EXERCISE DETAILS | Make an exact copy of the lines starting at the top of the listing below and ending at the line that contains "All structures and", inclusive.

DATA RECORDS |

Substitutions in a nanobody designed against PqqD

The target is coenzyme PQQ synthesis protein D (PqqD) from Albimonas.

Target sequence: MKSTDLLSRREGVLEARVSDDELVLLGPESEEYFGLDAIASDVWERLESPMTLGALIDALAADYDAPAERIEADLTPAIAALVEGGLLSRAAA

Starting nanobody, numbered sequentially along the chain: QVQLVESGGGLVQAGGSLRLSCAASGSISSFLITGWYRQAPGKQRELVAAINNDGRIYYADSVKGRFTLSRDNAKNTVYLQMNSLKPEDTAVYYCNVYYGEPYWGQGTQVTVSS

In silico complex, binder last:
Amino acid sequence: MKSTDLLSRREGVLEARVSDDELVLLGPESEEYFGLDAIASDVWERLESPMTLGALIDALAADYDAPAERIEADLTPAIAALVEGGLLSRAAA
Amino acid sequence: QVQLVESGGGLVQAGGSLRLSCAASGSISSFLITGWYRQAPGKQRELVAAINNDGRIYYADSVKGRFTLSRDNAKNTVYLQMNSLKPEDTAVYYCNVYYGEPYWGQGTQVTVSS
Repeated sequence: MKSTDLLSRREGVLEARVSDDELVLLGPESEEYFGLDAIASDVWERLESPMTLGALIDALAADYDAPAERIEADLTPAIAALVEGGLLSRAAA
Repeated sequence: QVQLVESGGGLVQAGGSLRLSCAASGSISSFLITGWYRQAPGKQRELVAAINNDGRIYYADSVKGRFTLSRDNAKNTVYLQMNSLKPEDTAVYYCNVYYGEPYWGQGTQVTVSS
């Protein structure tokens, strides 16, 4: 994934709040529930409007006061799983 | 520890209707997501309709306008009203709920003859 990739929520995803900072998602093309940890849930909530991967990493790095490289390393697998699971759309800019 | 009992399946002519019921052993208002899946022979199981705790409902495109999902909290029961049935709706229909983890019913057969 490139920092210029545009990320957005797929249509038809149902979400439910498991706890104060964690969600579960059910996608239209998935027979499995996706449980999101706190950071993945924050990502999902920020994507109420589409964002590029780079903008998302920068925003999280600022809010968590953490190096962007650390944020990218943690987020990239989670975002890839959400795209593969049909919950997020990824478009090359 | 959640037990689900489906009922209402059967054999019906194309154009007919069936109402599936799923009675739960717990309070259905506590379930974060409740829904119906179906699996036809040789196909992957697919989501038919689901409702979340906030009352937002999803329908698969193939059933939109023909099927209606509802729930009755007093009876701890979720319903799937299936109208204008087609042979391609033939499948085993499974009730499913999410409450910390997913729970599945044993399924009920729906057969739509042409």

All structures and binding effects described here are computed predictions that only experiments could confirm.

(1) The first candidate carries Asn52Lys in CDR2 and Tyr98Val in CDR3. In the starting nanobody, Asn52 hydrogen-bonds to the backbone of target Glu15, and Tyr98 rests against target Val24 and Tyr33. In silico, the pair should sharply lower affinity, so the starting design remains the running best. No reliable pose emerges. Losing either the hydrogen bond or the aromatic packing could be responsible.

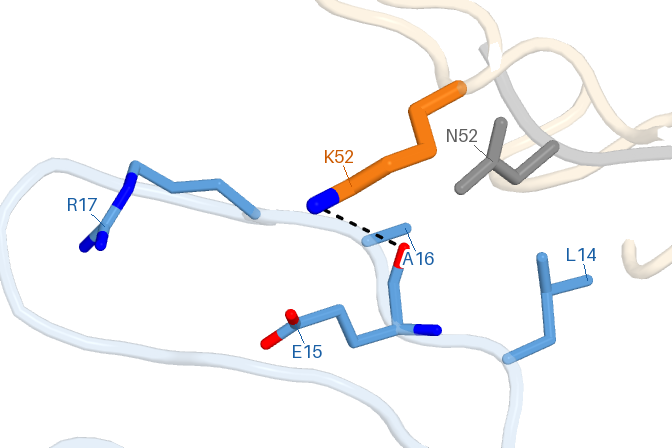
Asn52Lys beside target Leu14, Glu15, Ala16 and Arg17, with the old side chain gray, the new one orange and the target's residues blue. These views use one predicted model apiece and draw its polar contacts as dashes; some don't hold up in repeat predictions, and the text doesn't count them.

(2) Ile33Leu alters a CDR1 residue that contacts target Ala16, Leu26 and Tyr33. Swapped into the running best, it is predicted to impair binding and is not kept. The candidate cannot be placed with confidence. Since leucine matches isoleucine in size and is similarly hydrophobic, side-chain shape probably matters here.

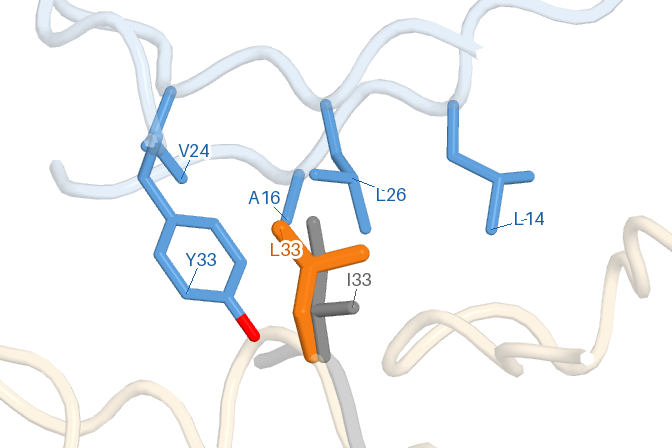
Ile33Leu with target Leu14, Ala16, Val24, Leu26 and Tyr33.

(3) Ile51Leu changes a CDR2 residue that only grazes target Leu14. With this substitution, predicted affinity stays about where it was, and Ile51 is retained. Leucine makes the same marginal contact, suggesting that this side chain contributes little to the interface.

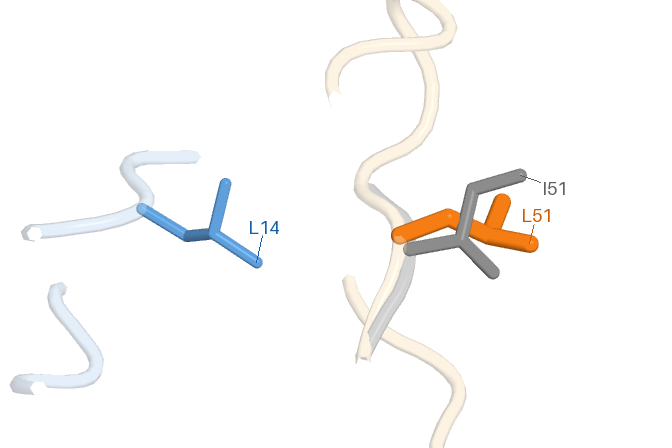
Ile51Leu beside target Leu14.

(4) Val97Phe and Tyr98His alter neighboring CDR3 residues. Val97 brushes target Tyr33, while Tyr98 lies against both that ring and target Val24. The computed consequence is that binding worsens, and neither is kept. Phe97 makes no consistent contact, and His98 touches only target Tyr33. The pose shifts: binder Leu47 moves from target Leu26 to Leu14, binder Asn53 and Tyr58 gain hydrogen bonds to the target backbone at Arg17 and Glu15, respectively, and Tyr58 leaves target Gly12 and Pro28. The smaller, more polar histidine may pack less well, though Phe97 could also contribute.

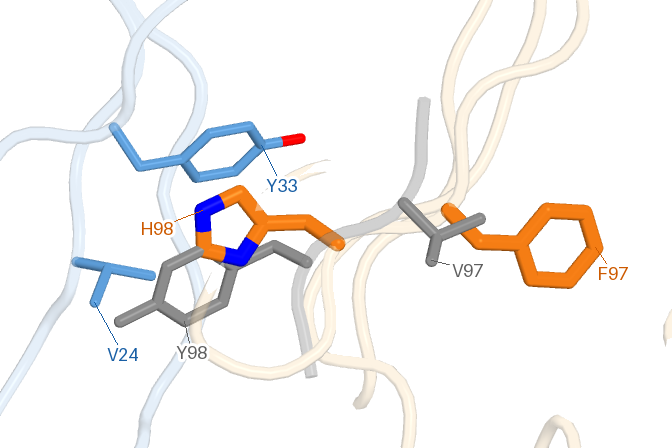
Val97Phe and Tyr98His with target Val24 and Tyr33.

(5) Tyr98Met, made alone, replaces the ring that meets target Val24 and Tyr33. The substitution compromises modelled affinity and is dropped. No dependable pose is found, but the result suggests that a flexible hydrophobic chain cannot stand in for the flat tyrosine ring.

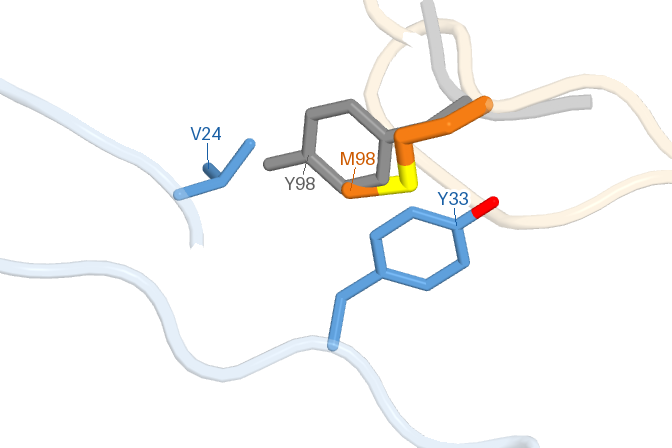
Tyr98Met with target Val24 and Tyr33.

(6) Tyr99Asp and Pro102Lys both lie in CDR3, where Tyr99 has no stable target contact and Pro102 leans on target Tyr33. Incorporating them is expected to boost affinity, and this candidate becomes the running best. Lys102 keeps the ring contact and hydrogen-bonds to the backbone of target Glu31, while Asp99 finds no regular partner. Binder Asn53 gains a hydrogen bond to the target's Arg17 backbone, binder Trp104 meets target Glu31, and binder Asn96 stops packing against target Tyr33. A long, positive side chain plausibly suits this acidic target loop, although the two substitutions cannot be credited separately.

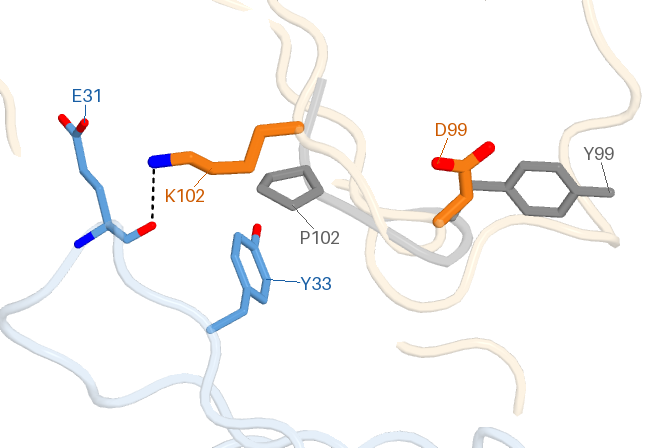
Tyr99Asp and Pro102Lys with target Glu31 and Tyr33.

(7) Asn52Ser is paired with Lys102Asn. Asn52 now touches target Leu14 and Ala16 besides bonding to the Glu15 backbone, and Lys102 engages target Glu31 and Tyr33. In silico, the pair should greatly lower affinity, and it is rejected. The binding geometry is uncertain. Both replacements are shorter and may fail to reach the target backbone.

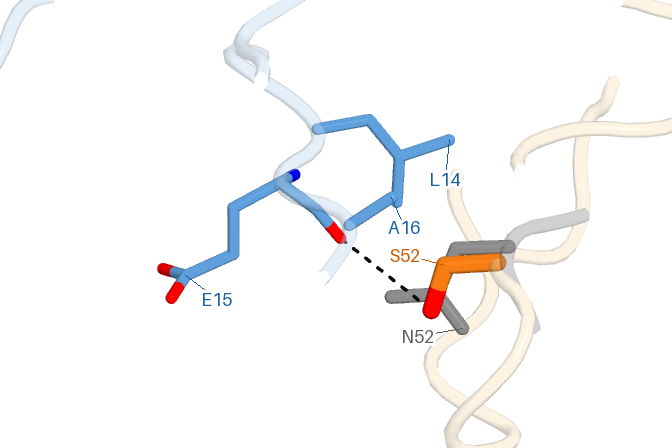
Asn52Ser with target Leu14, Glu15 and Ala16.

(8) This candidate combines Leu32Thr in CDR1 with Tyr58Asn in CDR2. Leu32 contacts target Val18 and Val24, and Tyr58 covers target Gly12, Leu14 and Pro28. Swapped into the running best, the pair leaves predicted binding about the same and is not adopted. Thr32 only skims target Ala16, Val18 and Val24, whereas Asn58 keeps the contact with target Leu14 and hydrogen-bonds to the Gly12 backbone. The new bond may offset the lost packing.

REPLY |
Substitutions in a nanobody designed against PqqD

The target is coenzyme PQQ synthesis protein D (PqqD) from Albimonas.

Target sequence: MKSTDLLSRREGVLEARVSDDELVLLGPESEEYFGLDAIASDVWERLESPMTLGALIDALAADYDAPAERIEADLTPAIAALVEGGLLSRAAA

Starting nanobody, numbered sequentially along the chain: QVQLVESGGGLVQAGGSLRLSCAASGSISSFLITGWYRQAPGKQRELVAAINNDGRIYYADSVKGRFTLSRDNAKNTVYLQMNSLKPEDTAVYYCNVYYGEPYWGQGTQVTVSS

In silico complex, binder last:
Amino acid sequence: MKSTDLLSRREGVLEARVSDDELVLLGPESEEYFGLDAIASDVWERLESPMTLGALIDALAADYDAPAERIEADLTPAIAALVEGGLLSRAAA
Amino acid sequence: QVQLVESGGGLVQAGGSLRLSCAASGSISSFLITGWYRQAPGKQRELVAAINNDGRIYYADSVKGRFTLSRDNAKNTVYLQMNSLKPEDTAVYYCNVYYGEPYWGQGTQVTVSS
Repeated sequence: MKSTDLLSRREGVLEARVSDDELVLLGPESEEYFGLDAIASDVWERLESPMTLGALIDALAADYDAPAERIEADLTPAIAALVEGGLLSRAAA
Repeated sequence: QVQLVESGGGLVQAGGSLRLSCAASGSISSFLITGWYRQAPGKQRELVAAINNDGRIYYADSVKGRFTLSRDNAKNTVYLQMNSLKPEDTAVYYCNVYYGEPYWGQGTQVTVSS
């Protein structure tokens, strides 16, 4: 994934709040529930409007006061799983 | 520890209707997501309709306008009203709920003859 990739929520995803900072998602093309940890849930909530991967990493790095490289390393697998699971759309800019 | 009992399946002519019921052993208002899946022979199981705790409902495109999902909290029961049935709706229909983890019913057969 490139920092210029545009990320957005797929249509038809149902979400439910498991706890104060964690969600579960059910996608239209998935027979499995996706449980999101706190950071993945924050990502999902920020994507109420589409964002590029780079903008998302920068925003999280600022809010968590953490190096962007650390944020990218943690987020990239989670975002890839959400795209593969049909919950997020990824478009090359 | 959640037990689900489906009922209402059967054999019906194309154009007919069936109402599936799923009675739960717990309070259905506590379930974060409740829904119906179906699996036809040789196909992957697919989501038919689901409702979340906030009352937002999803329908698969193939059933939109023909099927209606509802729930009755007093009876701890979720319903799937299936109208204008087609042979391609033939499948085993499974009730499913999410409450910390997913729970599945044993399924009920729906057969739509042409």

All structures and binding effects described here are computed predictions that only experiments could confirm.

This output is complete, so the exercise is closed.